あえて戦後間もない1947年を舞台にしたのは大正解だった。
悲惨な戦争が終わり、ようやく日本がこれから復興への希望を見出だした矢先に現れたゴジラをハイテクではなくローテクで迎え撃つ姿に心打たれた。
昭和の戦後ドラマとしての見応えも充分あって、サバイバーズ・ギルトに苛まれる神木隆之介の熱演も胸に刺さる。
ミリタリーファンにはたまらないディテールで、やはり山崎監督の過去作『永遠の0』や『アルキメデスの大戦』のよかったところがしっかり活かされている。
追記
私事だが、明日引っ越しをする。いまの部屋は6年3ヶ月暮らした私の大切な映画基地だったが、解体し、映画グッズやフィギュア、パンフレット、Blu-rayコレクションはすべて箱に詰めた。

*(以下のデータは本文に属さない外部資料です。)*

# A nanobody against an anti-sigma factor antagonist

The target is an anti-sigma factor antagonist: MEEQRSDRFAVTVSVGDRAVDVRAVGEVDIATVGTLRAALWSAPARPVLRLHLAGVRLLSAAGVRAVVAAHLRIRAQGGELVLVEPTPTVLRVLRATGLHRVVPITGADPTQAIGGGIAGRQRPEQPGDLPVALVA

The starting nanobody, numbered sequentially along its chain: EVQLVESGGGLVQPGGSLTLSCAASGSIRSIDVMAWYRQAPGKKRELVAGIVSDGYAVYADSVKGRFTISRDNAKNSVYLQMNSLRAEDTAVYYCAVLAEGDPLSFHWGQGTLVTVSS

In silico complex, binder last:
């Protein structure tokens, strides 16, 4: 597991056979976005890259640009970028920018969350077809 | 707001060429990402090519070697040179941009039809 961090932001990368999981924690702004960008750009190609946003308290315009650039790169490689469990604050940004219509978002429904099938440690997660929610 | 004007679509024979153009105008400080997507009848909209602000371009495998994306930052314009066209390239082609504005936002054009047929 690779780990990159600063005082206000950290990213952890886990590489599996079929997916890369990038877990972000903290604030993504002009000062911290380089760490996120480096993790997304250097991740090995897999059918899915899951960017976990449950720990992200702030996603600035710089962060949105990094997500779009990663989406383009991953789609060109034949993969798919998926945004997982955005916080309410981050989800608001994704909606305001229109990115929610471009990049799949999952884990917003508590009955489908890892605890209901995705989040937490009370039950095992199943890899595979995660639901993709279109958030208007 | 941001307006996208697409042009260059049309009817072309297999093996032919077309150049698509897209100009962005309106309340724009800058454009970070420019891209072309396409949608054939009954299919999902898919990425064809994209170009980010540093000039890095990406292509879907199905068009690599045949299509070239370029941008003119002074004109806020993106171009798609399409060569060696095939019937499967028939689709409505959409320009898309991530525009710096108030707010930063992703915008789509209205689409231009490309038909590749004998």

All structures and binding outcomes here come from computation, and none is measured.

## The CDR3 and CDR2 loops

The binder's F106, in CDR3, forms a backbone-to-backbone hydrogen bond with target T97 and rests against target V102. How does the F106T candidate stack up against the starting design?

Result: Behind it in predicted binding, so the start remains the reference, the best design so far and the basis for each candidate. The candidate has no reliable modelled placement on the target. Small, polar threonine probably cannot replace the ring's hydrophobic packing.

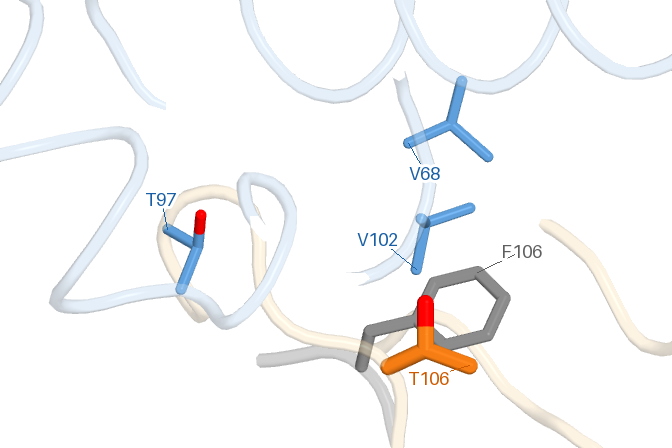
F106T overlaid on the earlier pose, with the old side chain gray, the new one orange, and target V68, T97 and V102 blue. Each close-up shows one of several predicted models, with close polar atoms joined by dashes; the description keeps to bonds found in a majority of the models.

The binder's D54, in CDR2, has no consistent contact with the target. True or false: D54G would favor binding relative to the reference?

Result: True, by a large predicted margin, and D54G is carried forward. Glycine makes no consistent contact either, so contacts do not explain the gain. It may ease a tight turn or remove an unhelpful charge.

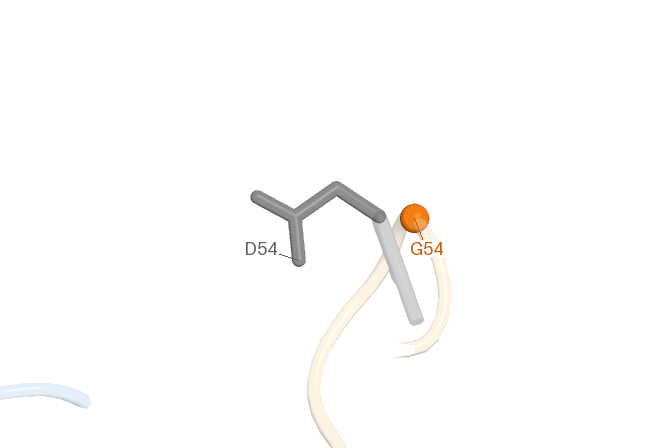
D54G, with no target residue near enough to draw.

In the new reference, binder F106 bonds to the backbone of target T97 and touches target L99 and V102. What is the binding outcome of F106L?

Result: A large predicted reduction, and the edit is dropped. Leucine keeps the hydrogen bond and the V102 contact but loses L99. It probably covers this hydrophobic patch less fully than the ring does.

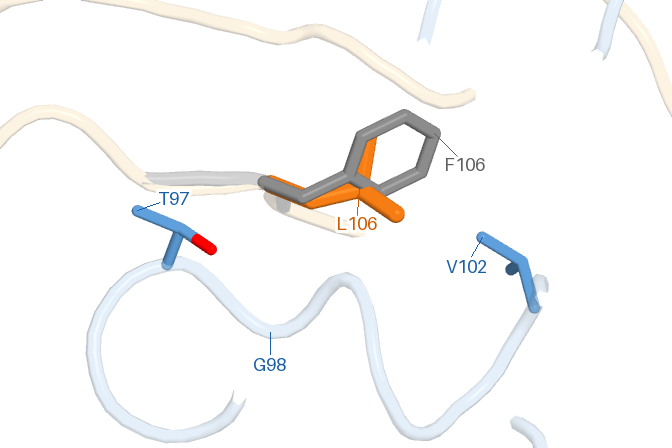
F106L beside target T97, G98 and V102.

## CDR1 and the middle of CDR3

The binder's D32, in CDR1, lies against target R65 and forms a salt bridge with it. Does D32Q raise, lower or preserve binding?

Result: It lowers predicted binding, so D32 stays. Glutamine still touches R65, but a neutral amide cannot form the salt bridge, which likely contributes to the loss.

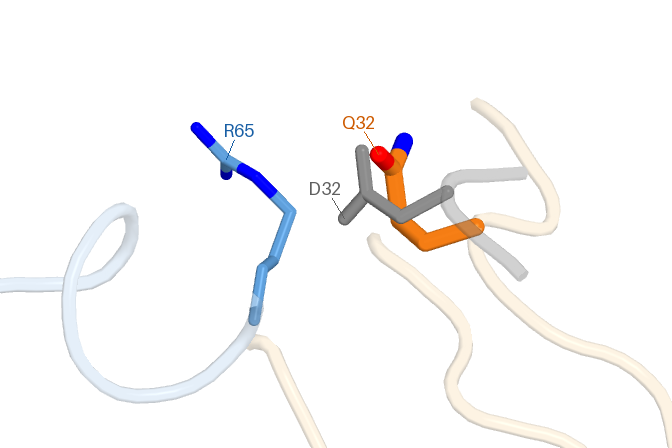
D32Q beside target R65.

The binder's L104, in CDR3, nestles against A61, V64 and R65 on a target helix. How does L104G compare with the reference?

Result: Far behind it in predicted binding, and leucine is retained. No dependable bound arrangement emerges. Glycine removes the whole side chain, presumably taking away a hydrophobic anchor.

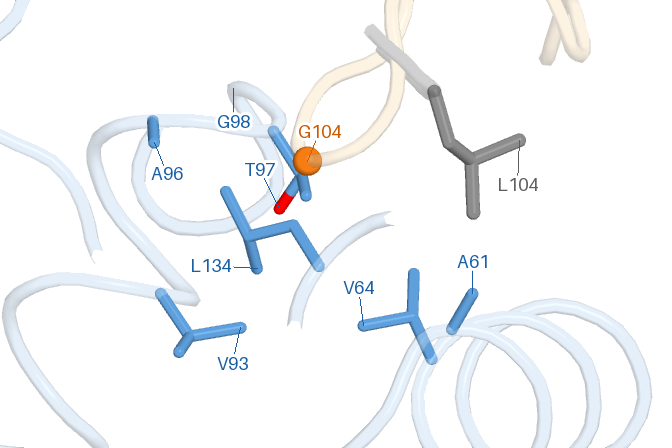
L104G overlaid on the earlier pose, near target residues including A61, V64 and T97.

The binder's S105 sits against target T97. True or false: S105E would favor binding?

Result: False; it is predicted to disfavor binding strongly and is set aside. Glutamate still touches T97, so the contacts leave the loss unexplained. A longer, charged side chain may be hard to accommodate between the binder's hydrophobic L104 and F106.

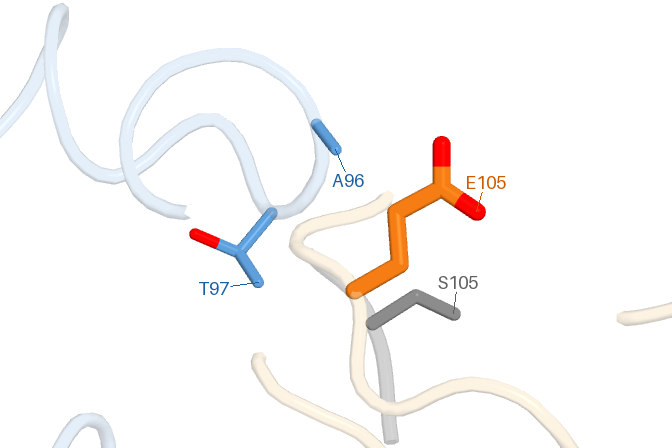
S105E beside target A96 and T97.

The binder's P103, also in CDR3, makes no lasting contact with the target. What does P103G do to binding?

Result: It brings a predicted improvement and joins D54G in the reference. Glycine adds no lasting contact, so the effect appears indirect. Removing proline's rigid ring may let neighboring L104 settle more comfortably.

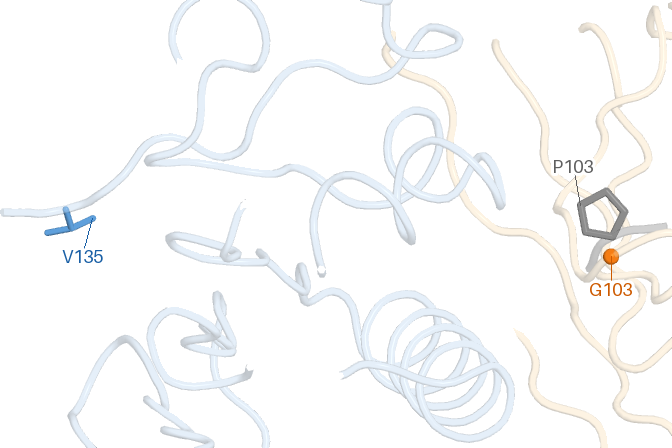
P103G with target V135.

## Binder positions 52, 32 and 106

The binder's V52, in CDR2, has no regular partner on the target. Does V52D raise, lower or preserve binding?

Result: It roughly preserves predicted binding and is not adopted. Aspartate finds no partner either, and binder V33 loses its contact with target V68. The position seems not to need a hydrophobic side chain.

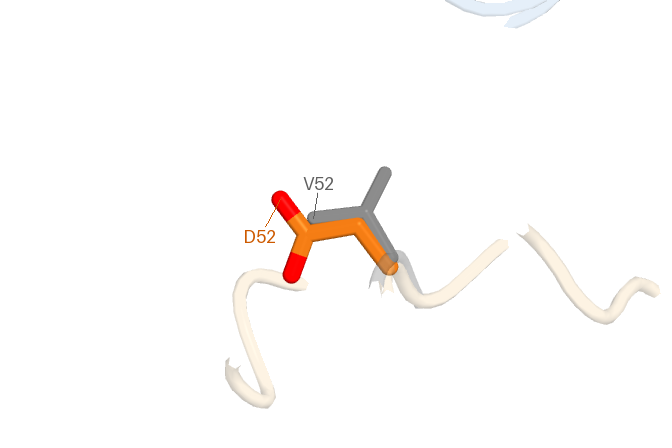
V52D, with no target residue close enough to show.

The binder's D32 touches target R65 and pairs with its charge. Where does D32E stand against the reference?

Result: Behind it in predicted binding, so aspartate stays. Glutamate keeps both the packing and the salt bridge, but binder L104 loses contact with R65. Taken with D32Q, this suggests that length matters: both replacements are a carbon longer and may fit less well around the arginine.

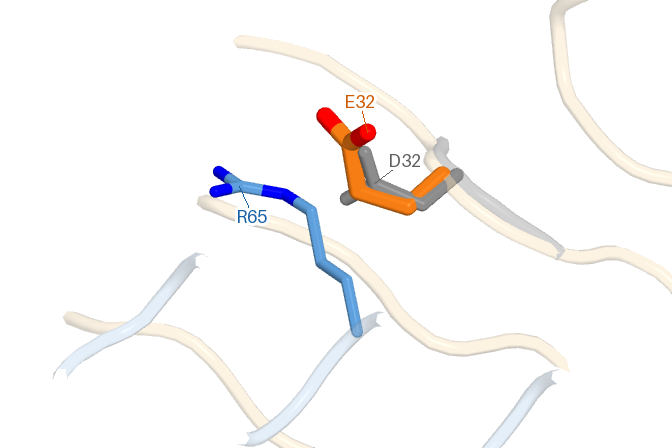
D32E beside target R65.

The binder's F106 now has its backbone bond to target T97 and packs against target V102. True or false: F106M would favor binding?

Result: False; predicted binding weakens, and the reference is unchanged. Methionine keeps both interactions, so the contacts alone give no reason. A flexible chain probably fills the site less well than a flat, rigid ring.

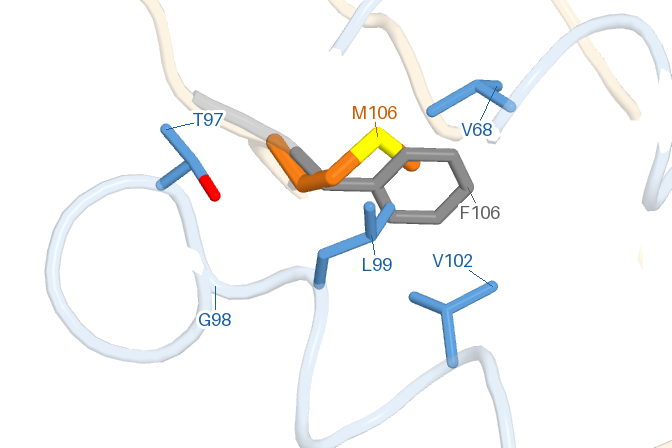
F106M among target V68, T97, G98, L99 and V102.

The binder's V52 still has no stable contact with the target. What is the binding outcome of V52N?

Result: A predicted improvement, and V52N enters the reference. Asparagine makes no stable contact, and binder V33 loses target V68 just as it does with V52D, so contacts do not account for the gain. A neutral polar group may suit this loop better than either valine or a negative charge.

この部屋で観た映画はフィルマークスを始めた頃の2019年より以前のものも含めると1000本を越える。
そして本作『ゴジラ-1.0』がこの部屋で観る最後の映画となった。
新生活が楽しみな反面、やはり不安は募る。住み慣れた街を離れる一抹の寂しさが胸を締め付けるが、映画に囲まれたこの部屋で暮らした日々は私にとって本当にかけがえのない時間であり、最高に楽しかった。